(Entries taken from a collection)
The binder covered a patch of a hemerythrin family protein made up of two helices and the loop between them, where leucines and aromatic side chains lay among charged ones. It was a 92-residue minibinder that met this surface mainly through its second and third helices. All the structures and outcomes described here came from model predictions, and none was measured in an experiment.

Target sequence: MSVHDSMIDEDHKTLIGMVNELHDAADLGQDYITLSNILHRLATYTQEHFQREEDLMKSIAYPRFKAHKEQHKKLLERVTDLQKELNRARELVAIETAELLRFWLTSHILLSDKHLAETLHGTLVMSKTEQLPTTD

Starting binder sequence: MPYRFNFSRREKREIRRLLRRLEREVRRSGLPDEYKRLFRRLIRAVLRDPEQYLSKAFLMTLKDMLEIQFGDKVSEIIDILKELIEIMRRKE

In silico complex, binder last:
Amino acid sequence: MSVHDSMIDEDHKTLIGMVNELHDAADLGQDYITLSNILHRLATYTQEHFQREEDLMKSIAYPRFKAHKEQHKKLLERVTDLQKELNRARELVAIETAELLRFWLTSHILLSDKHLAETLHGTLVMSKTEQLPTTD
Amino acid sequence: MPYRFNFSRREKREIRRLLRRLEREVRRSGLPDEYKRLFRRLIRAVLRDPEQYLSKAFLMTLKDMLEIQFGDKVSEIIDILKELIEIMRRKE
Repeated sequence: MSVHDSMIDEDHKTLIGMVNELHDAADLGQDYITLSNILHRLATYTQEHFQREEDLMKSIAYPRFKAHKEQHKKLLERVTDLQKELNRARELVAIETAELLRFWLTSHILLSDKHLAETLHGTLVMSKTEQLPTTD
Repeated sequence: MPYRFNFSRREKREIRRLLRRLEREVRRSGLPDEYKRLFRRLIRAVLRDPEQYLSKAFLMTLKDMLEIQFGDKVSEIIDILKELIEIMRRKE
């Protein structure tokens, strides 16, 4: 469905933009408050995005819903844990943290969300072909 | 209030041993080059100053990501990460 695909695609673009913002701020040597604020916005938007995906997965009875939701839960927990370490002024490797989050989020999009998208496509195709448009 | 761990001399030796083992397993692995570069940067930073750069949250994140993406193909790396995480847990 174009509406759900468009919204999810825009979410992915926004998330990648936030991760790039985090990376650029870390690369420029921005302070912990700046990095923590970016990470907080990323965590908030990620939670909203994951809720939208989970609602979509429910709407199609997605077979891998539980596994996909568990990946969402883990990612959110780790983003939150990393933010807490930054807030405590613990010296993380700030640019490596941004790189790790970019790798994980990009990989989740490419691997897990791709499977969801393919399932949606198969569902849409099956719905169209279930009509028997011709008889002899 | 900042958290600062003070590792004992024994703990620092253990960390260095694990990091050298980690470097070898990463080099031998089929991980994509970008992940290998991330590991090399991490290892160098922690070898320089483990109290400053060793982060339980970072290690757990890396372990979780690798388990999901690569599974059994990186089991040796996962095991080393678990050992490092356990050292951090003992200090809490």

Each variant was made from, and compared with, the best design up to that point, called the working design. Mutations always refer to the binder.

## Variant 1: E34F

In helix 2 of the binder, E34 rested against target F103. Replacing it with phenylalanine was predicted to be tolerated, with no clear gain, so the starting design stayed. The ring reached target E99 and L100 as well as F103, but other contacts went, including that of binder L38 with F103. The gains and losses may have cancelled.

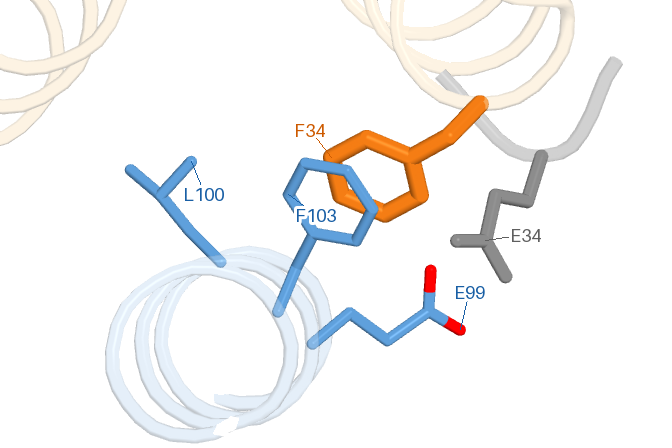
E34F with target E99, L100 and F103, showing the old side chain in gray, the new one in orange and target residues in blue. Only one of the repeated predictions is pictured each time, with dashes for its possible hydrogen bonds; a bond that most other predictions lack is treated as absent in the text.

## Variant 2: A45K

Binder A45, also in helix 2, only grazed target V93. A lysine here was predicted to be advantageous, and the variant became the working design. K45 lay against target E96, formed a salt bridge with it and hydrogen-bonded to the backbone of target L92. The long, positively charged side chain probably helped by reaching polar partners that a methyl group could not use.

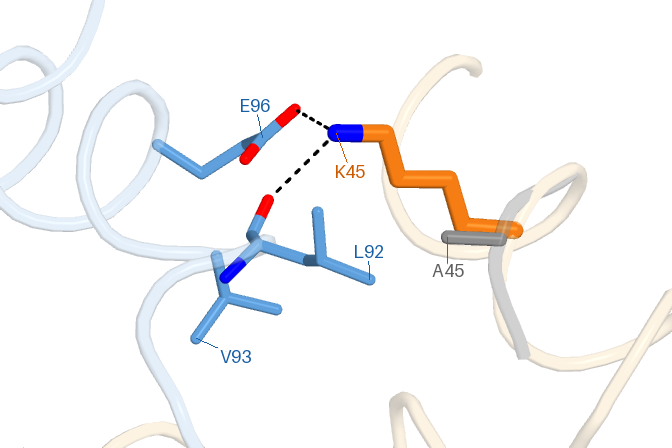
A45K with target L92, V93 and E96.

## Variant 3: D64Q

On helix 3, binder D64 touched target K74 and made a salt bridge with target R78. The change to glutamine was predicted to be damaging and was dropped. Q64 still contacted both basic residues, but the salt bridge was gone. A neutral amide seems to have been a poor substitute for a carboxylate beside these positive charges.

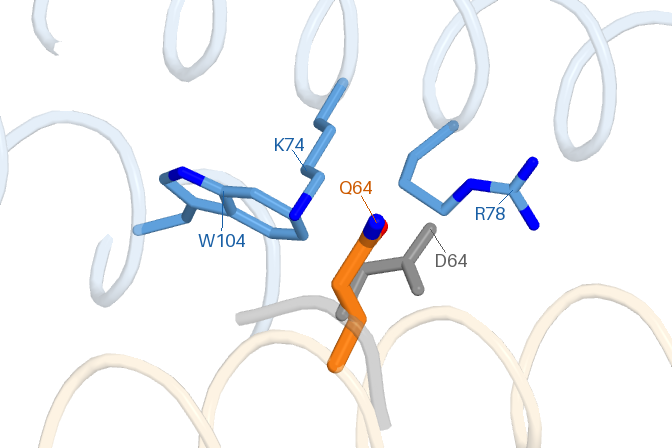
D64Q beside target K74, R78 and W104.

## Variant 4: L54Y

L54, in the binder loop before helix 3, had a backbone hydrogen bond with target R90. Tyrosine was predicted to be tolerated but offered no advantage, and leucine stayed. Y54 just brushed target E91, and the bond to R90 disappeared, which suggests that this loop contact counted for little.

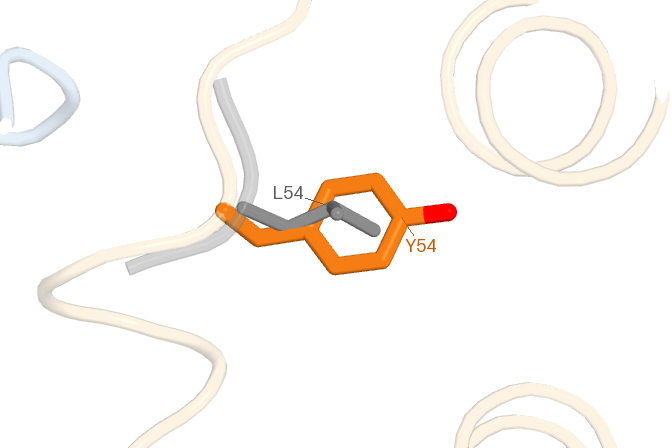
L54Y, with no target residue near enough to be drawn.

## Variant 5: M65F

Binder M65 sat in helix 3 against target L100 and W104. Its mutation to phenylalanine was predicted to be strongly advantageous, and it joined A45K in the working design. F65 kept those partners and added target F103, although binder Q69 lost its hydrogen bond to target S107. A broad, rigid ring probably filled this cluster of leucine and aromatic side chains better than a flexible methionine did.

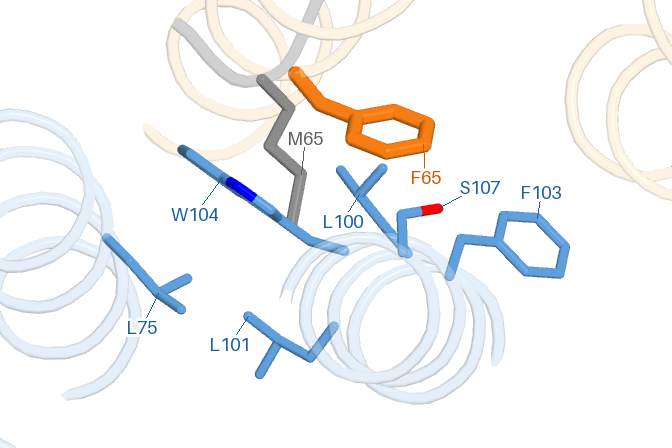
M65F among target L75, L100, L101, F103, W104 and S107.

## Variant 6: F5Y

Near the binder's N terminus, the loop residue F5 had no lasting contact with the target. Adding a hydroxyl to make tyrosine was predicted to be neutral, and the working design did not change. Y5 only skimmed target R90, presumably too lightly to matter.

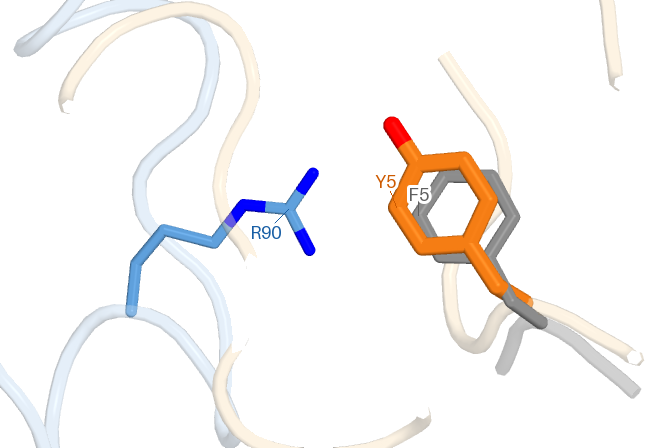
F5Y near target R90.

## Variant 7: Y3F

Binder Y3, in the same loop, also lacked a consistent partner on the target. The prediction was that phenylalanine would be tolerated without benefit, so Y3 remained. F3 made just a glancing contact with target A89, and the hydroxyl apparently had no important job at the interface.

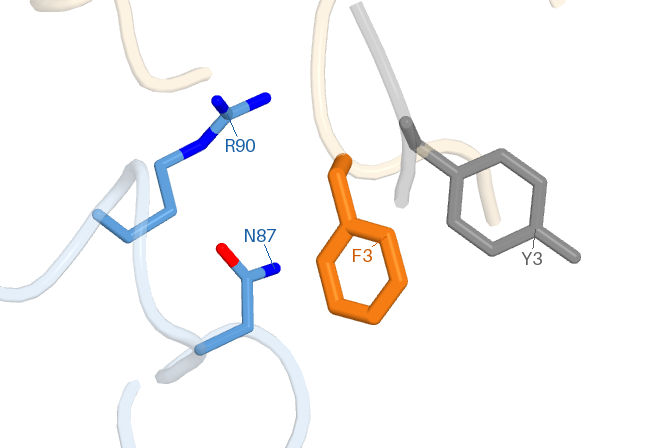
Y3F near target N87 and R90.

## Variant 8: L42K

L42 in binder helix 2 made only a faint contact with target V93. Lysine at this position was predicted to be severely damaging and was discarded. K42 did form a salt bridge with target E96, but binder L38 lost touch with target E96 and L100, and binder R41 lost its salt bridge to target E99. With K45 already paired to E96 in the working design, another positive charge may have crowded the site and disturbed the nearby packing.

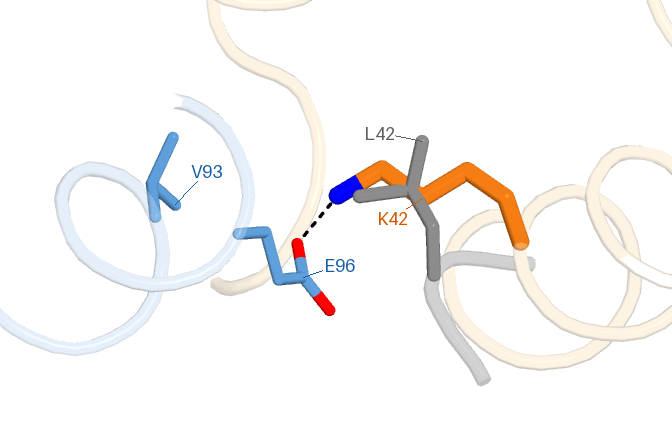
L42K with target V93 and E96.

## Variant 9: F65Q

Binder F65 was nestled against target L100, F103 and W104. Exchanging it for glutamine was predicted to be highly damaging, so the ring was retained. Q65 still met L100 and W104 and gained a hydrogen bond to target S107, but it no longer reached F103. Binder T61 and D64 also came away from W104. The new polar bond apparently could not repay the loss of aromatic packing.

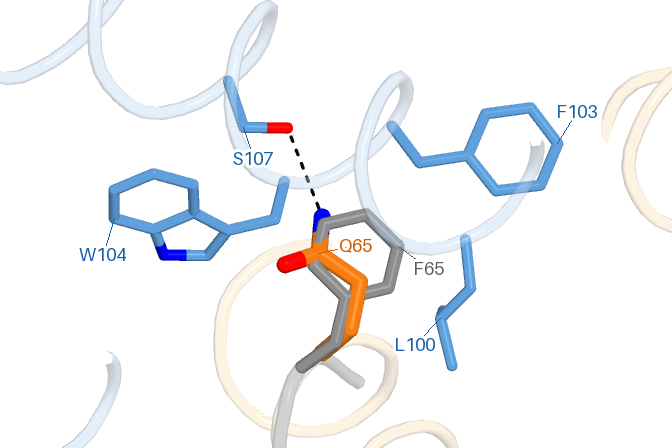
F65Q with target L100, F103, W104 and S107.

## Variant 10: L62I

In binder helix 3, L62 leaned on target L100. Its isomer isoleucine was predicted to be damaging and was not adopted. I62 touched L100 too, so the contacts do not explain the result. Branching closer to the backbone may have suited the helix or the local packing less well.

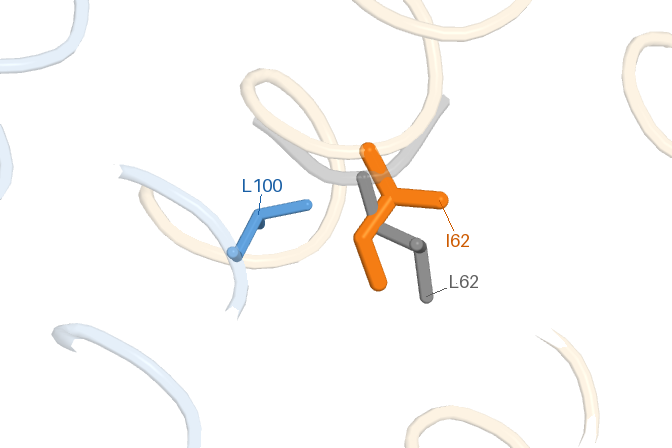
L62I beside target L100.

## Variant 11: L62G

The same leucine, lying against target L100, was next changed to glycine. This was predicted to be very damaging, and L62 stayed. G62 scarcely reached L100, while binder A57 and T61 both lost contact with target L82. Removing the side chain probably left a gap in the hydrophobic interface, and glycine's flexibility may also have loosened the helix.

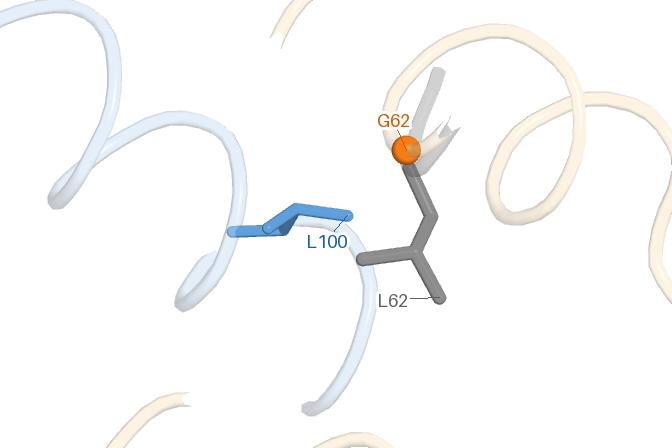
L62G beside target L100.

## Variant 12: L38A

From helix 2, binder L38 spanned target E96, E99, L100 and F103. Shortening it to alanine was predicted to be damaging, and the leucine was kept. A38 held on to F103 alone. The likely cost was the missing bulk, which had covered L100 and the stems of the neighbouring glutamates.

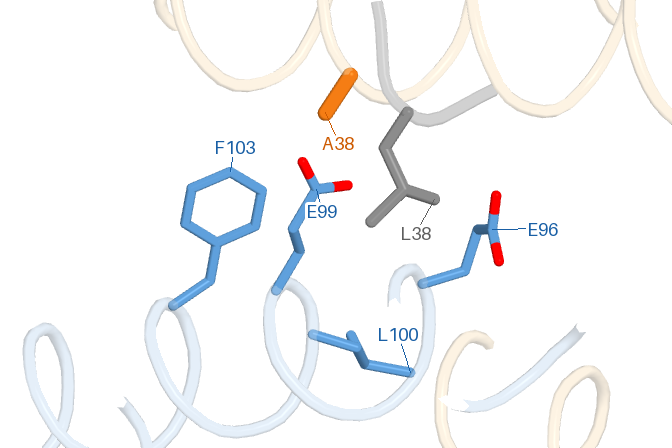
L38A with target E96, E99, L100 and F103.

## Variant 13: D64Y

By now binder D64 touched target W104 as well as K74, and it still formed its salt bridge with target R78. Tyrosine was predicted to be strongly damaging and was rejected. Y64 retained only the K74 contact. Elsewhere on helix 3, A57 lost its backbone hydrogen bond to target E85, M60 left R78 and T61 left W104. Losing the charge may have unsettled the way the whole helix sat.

_What the task asks:_
Wherever the string "Amino" appears in the entries above, list that line.

_Finished exercise:_
Amino acid sequence: MSVHDSMIDEDHKTLIGMVNELHDAADLGQDYITLSNILHRLATYTQEHFQREEDLMKSIAYPRFKAHKEQHKKLLERVTDLQKELNRARELVAIETAELLRFWLTSHILLSDKHLAETLHGTLVMSKTEQLPTTD
Amino acid sequence: MPYRFNFSRREKREIRRLLRRLEREVRRSGLPDEYKRLFRRLIRAVLRDPEQYLSKAFLMTLKDMLEIQFGDKVSEIIDILKELIEIMRRKE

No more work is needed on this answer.